+++ DATASET RECORDS
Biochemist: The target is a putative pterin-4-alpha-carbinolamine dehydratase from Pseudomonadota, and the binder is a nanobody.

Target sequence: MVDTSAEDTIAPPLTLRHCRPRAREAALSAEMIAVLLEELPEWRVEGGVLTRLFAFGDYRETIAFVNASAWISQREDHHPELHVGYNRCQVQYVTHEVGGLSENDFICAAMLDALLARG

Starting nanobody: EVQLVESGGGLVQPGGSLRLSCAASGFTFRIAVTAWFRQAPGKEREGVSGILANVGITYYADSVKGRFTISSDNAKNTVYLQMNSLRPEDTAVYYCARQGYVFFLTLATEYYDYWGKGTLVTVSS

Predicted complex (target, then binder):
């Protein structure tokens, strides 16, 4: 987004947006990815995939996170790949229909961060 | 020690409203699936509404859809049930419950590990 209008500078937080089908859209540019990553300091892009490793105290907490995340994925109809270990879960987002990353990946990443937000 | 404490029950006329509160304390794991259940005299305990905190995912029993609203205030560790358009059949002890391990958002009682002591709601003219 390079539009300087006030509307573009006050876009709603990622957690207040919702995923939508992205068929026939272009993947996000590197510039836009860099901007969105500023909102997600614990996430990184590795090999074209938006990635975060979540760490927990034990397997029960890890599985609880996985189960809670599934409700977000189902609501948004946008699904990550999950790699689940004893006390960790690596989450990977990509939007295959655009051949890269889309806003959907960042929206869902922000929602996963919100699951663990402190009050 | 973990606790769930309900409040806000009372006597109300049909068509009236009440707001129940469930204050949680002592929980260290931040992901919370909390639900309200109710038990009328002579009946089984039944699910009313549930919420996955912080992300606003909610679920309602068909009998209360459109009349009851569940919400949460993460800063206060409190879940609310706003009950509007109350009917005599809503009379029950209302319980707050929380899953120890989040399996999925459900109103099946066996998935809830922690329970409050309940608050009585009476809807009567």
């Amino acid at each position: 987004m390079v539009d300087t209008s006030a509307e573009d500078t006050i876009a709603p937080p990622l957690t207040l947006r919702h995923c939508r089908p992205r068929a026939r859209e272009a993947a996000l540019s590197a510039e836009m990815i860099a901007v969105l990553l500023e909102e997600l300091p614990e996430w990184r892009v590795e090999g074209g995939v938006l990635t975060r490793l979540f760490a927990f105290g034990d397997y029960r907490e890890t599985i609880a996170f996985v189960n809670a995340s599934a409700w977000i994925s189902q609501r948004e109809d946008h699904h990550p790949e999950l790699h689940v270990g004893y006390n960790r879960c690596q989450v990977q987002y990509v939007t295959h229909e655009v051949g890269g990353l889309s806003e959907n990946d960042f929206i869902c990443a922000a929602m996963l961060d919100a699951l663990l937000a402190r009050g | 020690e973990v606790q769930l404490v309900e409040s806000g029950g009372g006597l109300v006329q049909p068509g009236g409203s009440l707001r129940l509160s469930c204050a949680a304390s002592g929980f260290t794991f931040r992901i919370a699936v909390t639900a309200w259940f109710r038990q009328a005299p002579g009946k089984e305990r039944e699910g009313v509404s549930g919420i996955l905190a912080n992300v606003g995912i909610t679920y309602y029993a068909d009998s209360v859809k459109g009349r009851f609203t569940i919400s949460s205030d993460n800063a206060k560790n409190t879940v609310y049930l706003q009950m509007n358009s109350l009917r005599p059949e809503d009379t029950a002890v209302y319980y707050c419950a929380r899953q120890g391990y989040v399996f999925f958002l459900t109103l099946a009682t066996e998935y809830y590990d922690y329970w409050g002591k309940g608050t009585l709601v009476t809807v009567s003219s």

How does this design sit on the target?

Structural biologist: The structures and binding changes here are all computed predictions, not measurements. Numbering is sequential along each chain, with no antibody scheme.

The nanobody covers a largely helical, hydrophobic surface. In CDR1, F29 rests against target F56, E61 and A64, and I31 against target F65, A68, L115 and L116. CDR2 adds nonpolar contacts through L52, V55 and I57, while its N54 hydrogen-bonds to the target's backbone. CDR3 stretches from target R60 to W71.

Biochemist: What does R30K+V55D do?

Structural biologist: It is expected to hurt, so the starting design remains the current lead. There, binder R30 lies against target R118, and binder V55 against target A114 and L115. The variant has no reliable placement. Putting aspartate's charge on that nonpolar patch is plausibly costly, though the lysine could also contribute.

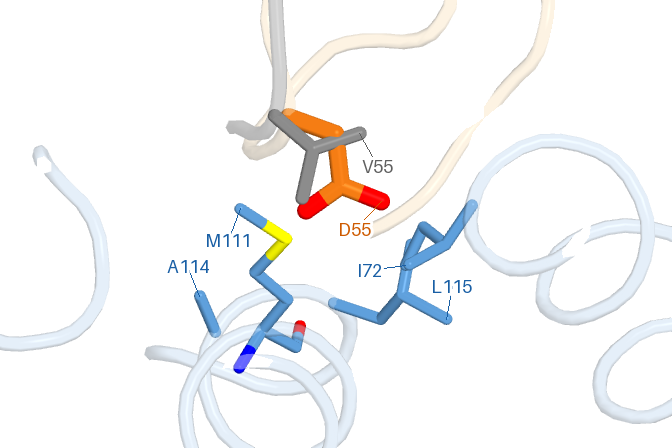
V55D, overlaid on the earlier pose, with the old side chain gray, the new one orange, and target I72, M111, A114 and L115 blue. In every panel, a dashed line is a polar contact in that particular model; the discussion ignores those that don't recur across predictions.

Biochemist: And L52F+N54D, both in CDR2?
++++++
> ASSIGNED TASK
Transcribe the data word for word, with no images.

> THE COMPLETED TASK
Biochemist: The target is a putative pterin-4-alpha-carbinolamine dehydratase from Pseudomonadota, and the binder is a nanobody.

Target sequence: MVDTSAEDTIAPPLTLRHCRPRAREAALSAEMIAVLLEELPEWRVEGGVLTRLFAFGDYRETIAFVNASAWISQREDHHPELHVGYNRCQVQYVTHEVGGLSENDFICAAMLDALLARG

Starting nanobody: EVQLVESGGGLVQPGGSLRLSCAASGFTFRIAVTAWFRQAPGKEREGVSGILANVGITYYADSVKGRFTISSDNAKNTVYLQMNSLRPEDTAVYYCARQGYVFFLTLATEYYDYWGKGTLVTVSS

Predicted complex (target, then binder):
């Protein structure tokens, strides 16, 4: 987004947006990815995939996170790949229909961060 | 020690409203699936509404859809049930419950590990 209008500078937080089908859209540019990553300091892009490793105290907490995340994925109809270990879960987002990353990946990443937000 | 404490029950006329509160304390794991259940005299305990905190995912029993609203205030560790358009059949002890391990958002009682002591709601003219 390079539009300087006030509307573009006050876009709603990622957690207040919702995923939508992205068929026939272009993947996000590197510039836009860099901007969105500023909102997600614990996430990184590795090999074209938006990635975060979540760490927990034990397997029960890890599985609880996985189960809670599934409700977000189902609501948004946008699904990550999950790699689940004893006390960790690596989450990977990509939007295959655009051949890269889309806003959907960042929206869902922000929602996963919100699951663990402190009050 | 973990606790769930309900409040806000009372006597109300049909068509009236009440707001129940469930204050949680002592929980260290931040992901919370909390639900309200109710038990009328002579009946089984039944699910009313549930919420996955912080992300606003909610679920309602068909009998209360459109009349009851569940919400949460993460800063206060409190879940609310706003009950509007109350009917005599809503009379029950209302319980707050929380899953120890989040399996999925459900109103099946066996998935809830922690329970409050309940608050009585009476809807009567």
């Amino acid at each position: 987004m390079v539009d300087t209008s006030a509307e573009d500078t006050i876009a709603p937080p990622l957690t207040l947006r919702h995923c939508r089908p992205r068929a026939r859209e272009a993947a996000l540019s590197a510039e836009m990815i860099a901007v969105l990553l500023e909102e997600l300091p614990e996430w990184r892009v590795e090999g074209g995939v938006l990635t975060r490793l979540f760490a927990f105290g034990d397997y029960r907490e890890t599985i609880a996170f996985v189960n809670a995340s599934a409700w977000i994925s189902q609501r948004e109809d946008h699904h990550p790949e999950l790699h689940v270990g004893y006390n960790r879960c690596q989450v990977q987002y990509v939007t295959h229909e655009v051949g890269g990353l889309s806003e959907n990946d960042f929206i869902c990443a922000a929602m996963l961060d919100a699951l663990l937000a402190r009050g | 020690e973990v606790q769930l404490v309900e409040s806000g029950g009372g006597l109300v006329q049909p068509g009236g409203s009440l707001r129940l509160s469930c204050a949680a304390s002592g929980f260290t794991f931040r992901i919370a699936v909390t639900a309200w259940f109710r038990q009328a005299p002579g009946k089984e305990r039944e699910g009313v509404s549930g919420i996955l905190a912080n992300v606003g995912i909610t679920y309602y029993a068909d009998s209360v859809k459109g009349r009851f609203t569940i919400s949460s205030d993460n800063a206060k560790n409190t879940v609310y049930l706003q009950m509007n358009s109350l009917r005599p059949e809503d009379t029950a002890v209302y319980y707050c419950a929380r899953q120890g391990y989040v399996f999925f958002l459900t109103l099946a009682t066996e998935y809830y590990d922690y329970w409050g002591k309940g608050t009585l709601v009476t809807v009567s003219s």

How does this design sit on the target?

Structural biologist: The structures and binding changes here are all computed predictions, not measurements. Numbering is sequential along each chain, with no antibody scheme.

The nanobody covers a largely helical, hydrophobic surface. In CDR1, F29 rests against target F56, E61 and A64, and I31 against target F65, A68, L115 and L116. CDR2 adds nonpolar contacts through L52, V55 and I57, while its N54 hydrogen-bonds to the target's backbone. CDR3 stretches from target R60 to W71.

Biochemist: What does R30K+V55D do?

Structural biologist: It is expected to hurt, so the starting design remains the current lead. There, binder R30 lies against target R118, and binder V55 against target A114 and L115. The variant has no reliable placement. Putting aspartate's charge on that nonpolar patch is plausibly costly, though the lysine could also contribute.

V55D, overlaid on the earlier pose, with the old side chain gray, the new one orange, and target I72, M111, A114 and L115 blue. In every panel, a dashed line is a polar contact in that particular model; the discussion ignores those that don't recur across predictions.

Biochemist: And L52F+N54D, both in CDR2?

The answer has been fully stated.